ハーシー『お前の髪、イカしてる……今度、お揃いの髪型にしてくる』


 いやいや、やめとこう……ちょっと妄想が過ぎました。各方面に謝ります、誠に申し訳ございませんでした。


「もう、喧嘩するなら、二人で一緒に座ってください!」


 決して、そういう展開を望んでいるわけじゃなくて……そう、わたしはただ、仲良くして欲しいだけなんだけど。


 二人は、いかにも嫌そうな顔をしながら、しぶしぶ馬車に入ってこようとした。



 その時、わたしたちの馬車の元へ、誰かが急いで駆け寄ってきた。


「……すまん、渡し忘れていた」


 王様だ。仮にも一国の主が、息せき切って、一冊の本を届けてくれた。


「これは……?」


 その赤い本は、とても分厚くて、重みがあった。


「聖典だ。ここにいる間の、お守りとして持っているといい。

 そこには、あなたにしか扱えない魔法が、たくさん書いてある」


 それを聞いて、心が踊った。

 わたしにしか扱えない魔法……!

 なにそれ、どんな魔法があるんだろう!

 めちゃくちゃ使ってみたい!


「ありがとうございます!」と頭を下げてお礼を言うと、王様が手招きしてきた。

 わたしはいったん馬車を出て、クラウスに導かれるままに、仲の悪い二人から距離をとった。


 王様は、声を潜めて話した。


「……わたしは、ハーシーが召喚者なのではないかと思っている」

「ハーシーが……? でも本人は違うと……」

「ああは言っているが……恐らく。

 だから1週間後、また王宮に来る時までに、その証拠を集めてきてほしい。

 きっと奴は、真面目に召喚者を探す気はないだろうから」


 確かに、自分が召喚者なら、あえて探すふりをするのは時間の無駄だろう。


「でも、もしハーシーが召喚者だとして……何で嘘をつくんでしょうか?」

「さあ……ハーシーが自分から話すのが一番なのだが……あの様子を見ると、話しそうもない」


 王様は腕を組んで、ため息をついた。

 そこは、命令で正直に吐け!とか言わないんだな。


 どこか庶民寄りで、周りのことが見えていて、人を大事にできる王様。アウル国、最高じゃん。

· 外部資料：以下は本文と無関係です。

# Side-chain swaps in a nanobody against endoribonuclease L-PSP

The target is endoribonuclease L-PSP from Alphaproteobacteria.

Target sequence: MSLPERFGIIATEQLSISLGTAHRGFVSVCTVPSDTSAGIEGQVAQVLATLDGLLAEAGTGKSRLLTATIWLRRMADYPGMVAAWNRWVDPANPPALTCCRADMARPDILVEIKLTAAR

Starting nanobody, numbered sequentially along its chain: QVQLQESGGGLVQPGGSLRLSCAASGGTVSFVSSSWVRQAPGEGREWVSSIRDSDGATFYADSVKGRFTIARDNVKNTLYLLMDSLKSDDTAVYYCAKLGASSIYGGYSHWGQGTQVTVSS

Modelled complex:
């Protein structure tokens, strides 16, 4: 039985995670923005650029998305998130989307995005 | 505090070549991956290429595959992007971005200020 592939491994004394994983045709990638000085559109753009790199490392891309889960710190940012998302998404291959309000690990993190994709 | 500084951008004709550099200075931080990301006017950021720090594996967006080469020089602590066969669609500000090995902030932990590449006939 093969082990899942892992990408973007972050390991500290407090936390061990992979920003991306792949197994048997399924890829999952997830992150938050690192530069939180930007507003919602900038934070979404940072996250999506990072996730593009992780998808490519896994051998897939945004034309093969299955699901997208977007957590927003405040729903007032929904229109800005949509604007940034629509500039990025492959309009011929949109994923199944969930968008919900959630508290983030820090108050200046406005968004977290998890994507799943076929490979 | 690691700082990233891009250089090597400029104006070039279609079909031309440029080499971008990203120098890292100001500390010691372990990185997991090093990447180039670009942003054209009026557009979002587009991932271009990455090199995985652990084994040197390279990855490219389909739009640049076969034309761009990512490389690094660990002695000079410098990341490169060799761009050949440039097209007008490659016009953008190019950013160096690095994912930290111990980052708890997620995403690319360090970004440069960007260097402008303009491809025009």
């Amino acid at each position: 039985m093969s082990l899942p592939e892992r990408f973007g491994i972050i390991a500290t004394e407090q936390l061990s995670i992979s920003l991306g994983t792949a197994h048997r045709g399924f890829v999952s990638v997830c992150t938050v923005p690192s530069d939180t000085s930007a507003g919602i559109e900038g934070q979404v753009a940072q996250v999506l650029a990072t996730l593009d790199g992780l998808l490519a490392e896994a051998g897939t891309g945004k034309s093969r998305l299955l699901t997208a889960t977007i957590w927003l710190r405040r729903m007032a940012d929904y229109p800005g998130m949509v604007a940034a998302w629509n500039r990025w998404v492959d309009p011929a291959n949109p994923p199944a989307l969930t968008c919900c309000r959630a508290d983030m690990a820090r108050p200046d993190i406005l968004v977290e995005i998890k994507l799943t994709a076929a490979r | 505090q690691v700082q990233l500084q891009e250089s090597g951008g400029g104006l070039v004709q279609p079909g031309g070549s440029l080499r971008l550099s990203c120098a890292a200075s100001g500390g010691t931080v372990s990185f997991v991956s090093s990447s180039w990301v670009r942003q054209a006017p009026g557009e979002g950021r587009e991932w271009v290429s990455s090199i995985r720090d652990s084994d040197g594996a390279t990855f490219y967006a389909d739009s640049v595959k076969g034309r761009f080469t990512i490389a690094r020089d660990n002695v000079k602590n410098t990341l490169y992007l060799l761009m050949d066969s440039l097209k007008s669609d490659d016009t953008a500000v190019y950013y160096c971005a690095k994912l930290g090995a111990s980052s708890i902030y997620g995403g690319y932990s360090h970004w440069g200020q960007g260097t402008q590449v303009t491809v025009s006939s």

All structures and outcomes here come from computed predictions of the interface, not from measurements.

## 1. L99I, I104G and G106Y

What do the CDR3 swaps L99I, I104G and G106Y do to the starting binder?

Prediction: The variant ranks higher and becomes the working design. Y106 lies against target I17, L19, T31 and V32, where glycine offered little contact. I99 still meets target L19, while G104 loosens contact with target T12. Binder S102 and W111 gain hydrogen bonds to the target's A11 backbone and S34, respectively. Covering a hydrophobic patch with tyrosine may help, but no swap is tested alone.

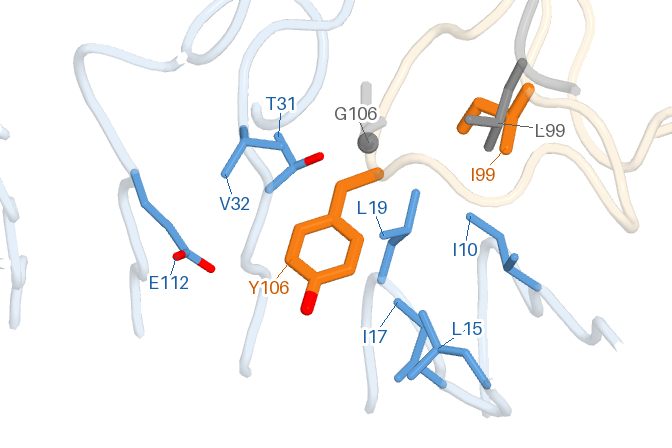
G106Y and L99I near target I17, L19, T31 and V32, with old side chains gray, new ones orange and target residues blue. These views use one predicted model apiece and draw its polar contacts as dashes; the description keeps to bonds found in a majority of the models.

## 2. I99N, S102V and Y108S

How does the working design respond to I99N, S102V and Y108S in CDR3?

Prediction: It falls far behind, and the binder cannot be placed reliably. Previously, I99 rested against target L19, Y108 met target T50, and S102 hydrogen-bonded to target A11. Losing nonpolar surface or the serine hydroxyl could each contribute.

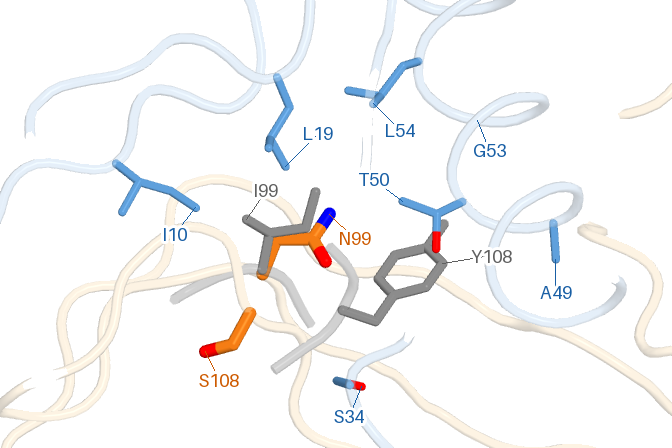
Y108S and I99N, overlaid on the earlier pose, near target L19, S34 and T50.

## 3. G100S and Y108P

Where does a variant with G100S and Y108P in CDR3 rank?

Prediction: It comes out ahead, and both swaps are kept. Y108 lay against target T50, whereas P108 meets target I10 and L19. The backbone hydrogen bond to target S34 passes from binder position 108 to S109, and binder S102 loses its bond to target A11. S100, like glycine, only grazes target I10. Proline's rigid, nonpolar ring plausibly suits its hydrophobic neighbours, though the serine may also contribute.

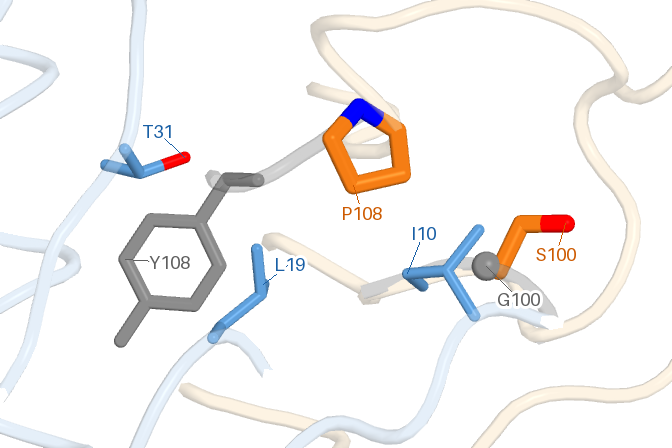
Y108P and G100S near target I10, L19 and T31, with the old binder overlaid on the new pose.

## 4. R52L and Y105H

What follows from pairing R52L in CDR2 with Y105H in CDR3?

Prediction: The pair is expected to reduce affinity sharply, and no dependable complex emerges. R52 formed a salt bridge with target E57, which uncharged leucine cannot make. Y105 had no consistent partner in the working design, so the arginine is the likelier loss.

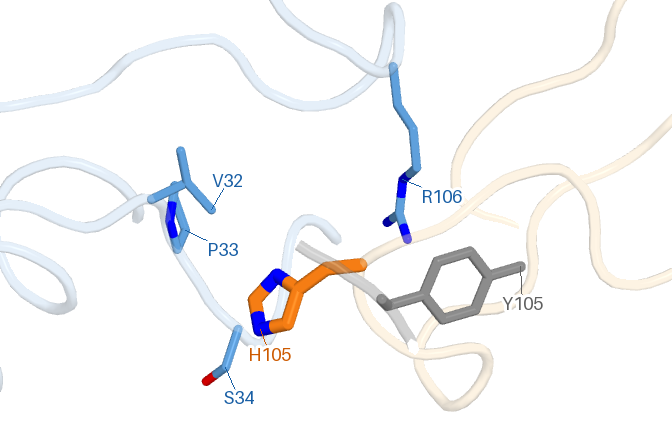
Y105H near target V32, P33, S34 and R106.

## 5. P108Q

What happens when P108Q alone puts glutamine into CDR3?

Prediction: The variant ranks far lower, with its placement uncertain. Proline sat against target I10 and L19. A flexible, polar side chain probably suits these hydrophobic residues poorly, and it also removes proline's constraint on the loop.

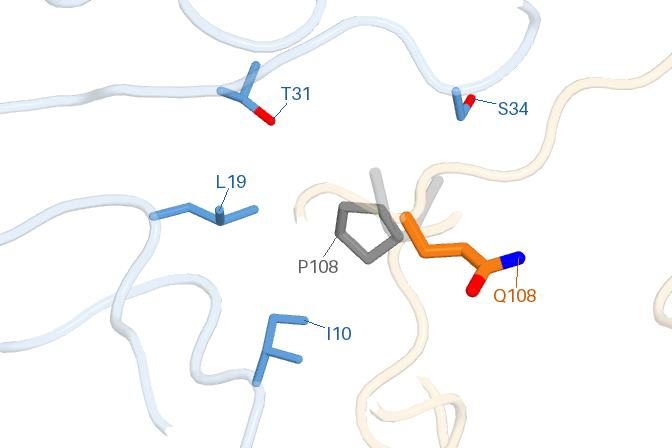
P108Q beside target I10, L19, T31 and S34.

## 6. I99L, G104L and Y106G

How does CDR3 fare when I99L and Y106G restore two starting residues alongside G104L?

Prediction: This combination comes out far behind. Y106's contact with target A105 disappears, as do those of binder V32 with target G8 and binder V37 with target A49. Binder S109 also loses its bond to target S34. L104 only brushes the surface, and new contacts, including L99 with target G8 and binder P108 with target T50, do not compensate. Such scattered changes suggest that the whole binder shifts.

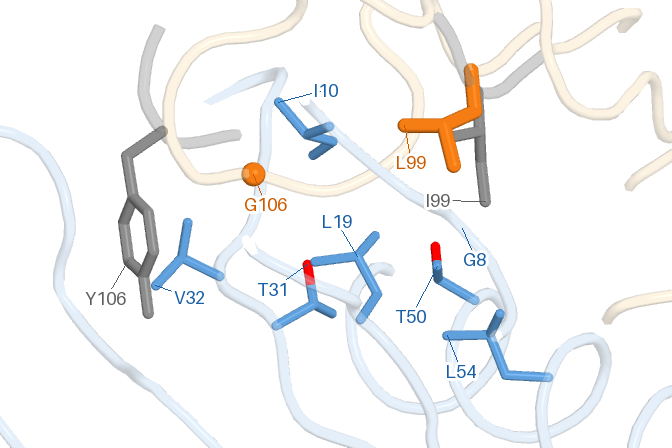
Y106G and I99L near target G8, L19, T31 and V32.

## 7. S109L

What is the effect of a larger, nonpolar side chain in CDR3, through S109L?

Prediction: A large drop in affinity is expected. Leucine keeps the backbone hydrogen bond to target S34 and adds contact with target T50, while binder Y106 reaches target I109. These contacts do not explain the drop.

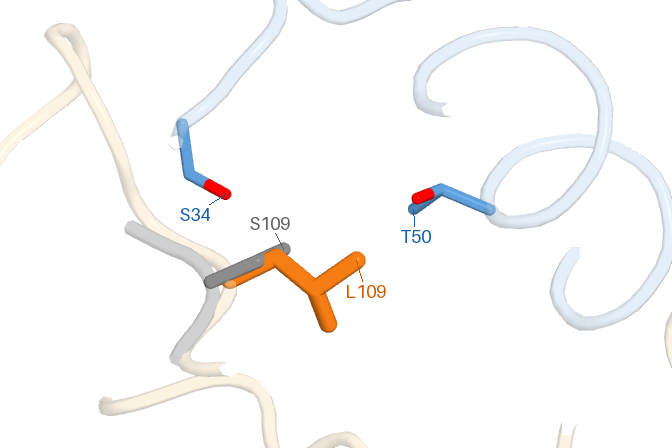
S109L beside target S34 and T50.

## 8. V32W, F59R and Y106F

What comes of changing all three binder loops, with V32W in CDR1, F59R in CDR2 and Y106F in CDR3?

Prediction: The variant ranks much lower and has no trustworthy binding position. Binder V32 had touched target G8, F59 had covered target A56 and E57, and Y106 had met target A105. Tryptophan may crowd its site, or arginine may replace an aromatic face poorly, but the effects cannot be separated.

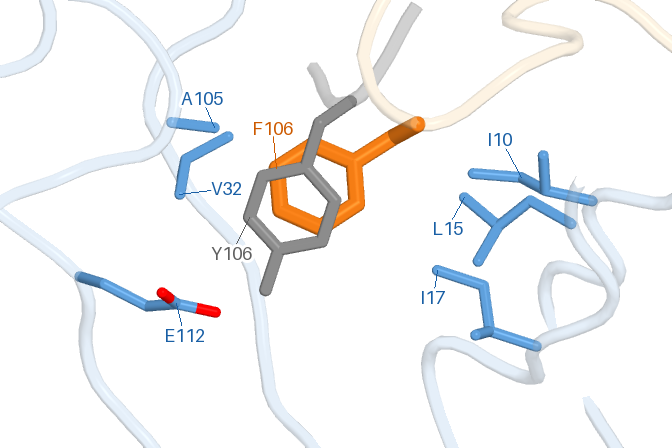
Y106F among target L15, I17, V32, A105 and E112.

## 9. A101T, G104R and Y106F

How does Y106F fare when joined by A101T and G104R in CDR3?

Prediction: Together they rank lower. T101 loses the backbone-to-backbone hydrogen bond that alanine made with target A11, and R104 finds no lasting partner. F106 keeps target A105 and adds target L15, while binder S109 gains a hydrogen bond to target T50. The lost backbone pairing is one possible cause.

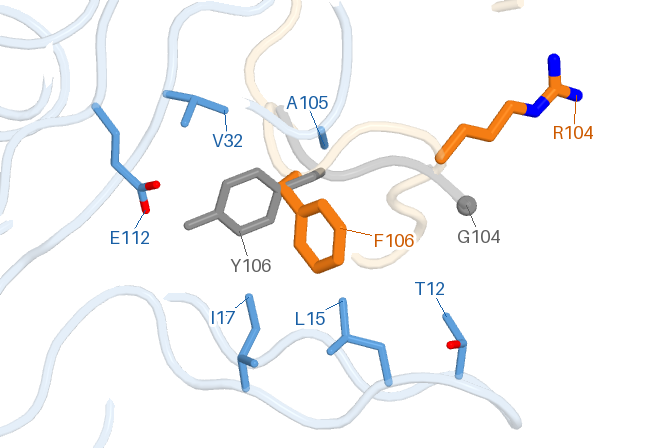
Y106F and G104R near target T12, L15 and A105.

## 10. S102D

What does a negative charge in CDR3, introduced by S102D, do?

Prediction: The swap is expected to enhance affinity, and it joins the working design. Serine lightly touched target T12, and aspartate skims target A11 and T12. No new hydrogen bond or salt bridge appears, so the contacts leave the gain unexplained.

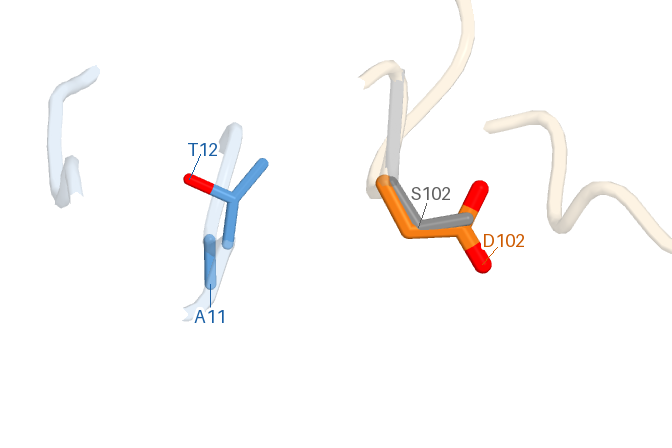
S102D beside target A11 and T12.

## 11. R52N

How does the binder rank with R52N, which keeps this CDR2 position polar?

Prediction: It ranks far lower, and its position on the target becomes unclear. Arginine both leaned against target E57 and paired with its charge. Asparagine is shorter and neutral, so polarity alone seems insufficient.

「あいつは……昔はもっと、明るいやつだったんだ。わたしよりずっと喋るし、みんなに慕われていた」

「えっ……ハーシーが、ですか?」

「あぁ。それが、ある時期をさかいに、めっきり口数が少なくなって……笑顔も減ってしまったんだ」


 そうだったんだ。ハーシーは元々、寡黙な人ではなくて、明るい人だった……その頃のハーシーに、ちょっと会ってみたかったな。


「……何か、ショックなことがあったんでしょうか」


 わたしがそう聞いても、王様は何も言わなかった。まるで、自分で聞いた方がいいと諭してくれているように、王様に肩を叩かれた。


「面倒くさい男だが、ハーシーを頼む」


 わたしは「はい」とうなずいて、笑顔を見せた。


 そして、二人仲良く(いやめっちゃ離れてはいるけど)並んで座っている馬車の、反対側に一人で座ると、従者の人が扉を閉めてくれた。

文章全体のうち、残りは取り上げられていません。